• _To do_
Copy out exactly the stretch of the listing below that begins at the line containing "All structures and" and ends at the line containing "In CDR-L1, L:K33", and copy nothing outside it.

• _Data shown_

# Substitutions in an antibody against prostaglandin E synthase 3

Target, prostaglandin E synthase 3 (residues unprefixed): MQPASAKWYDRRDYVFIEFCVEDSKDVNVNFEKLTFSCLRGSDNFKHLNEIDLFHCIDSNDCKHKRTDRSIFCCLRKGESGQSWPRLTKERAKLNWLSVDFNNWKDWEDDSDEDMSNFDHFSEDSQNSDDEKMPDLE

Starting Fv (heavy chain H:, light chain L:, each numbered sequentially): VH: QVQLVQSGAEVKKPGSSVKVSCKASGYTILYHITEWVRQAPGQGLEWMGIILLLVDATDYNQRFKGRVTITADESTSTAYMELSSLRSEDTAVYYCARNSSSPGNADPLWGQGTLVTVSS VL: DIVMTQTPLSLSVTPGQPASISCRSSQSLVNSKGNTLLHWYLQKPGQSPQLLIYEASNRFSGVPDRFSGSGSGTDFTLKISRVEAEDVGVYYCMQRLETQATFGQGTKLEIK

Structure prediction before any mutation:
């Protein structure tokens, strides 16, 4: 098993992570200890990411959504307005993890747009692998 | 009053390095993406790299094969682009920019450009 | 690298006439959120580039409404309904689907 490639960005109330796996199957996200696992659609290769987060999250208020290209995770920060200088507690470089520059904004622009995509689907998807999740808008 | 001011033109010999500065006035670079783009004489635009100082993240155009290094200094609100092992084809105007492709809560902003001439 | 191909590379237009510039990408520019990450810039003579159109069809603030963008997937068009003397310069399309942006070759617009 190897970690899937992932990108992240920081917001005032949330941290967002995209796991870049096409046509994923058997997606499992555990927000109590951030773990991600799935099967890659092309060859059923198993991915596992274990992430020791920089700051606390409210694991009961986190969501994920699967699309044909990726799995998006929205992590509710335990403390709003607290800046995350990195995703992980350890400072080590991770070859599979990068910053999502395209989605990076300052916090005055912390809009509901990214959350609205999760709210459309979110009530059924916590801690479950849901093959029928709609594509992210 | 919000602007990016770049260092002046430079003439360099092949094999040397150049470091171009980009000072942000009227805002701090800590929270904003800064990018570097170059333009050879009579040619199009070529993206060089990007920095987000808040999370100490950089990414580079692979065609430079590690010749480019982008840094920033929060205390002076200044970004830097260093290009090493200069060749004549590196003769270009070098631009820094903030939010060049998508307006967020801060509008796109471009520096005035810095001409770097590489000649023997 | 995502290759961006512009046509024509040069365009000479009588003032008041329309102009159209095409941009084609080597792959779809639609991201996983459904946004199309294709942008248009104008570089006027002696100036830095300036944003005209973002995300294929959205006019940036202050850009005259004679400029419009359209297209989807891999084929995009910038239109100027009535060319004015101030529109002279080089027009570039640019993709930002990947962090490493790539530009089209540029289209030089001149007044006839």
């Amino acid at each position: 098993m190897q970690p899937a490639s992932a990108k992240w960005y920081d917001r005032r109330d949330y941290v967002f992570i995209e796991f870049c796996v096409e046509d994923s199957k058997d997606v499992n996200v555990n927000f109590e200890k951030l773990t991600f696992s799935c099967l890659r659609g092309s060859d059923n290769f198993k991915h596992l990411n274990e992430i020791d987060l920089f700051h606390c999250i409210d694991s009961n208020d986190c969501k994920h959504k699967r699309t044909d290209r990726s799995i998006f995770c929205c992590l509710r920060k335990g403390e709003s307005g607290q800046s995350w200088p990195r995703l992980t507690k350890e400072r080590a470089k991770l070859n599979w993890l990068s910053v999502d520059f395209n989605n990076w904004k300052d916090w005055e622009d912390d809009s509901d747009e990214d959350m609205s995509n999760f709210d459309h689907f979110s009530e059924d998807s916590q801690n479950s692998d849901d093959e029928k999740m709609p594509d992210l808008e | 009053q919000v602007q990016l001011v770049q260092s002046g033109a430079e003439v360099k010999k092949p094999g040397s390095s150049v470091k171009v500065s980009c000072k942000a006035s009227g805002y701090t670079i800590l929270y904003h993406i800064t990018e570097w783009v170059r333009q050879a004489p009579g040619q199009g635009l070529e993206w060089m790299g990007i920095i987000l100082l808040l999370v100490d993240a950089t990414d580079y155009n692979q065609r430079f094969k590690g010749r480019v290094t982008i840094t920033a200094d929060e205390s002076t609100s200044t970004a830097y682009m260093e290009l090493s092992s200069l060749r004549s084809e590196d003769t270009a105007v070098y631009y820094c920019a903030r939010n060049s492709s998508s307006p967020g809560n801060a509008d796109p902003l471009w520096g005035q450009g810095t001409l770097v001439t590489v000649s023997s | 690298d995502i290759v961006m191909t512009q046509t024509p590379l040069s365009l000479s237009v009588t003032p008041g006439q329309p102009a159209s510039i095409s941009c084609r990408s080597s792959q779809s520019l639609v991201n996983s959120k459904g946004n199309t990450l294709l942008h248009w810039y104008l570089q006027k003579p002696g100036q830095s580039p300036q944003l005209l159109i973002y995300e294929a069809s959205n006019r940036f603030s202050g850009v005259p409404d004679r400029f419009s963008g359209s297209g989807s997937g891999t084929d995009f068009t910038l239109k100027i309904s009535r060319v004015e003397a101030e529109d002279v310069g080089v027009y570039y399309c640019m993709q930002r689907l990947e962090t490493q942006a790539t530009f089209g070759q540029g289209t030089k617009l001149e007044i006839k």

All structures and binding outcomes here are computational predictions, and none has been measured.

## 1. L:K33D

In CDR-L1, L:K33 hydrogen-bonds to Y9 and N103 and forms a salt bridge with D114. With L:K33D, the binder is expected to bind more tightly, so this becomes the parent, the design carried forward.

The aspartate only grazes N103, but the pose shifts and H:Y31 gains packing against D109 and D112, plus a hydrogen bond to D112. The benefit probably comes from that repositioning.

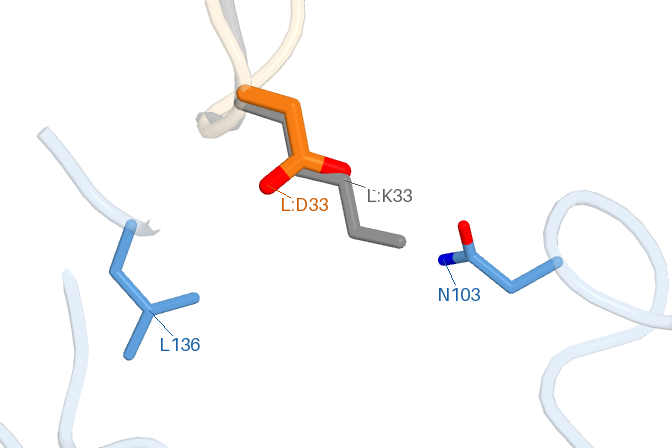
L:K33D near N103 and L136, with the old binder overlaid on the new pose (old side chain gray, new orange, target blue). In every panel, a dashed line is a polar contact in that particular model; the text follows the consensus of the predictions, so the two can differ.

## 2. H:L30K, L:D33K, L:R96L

• _Answer to this task_
All structures and binding outcomes here are computational predictions, and none has been measured.

## 1. L:K33D

In CDR-L1, L:K33 hydrogen-bonds to Y9 and N103 and forms a salt bridge with D114. With L:K33D, the binder is expected to bind more tightly, so this becomes the parent, the design carried forward.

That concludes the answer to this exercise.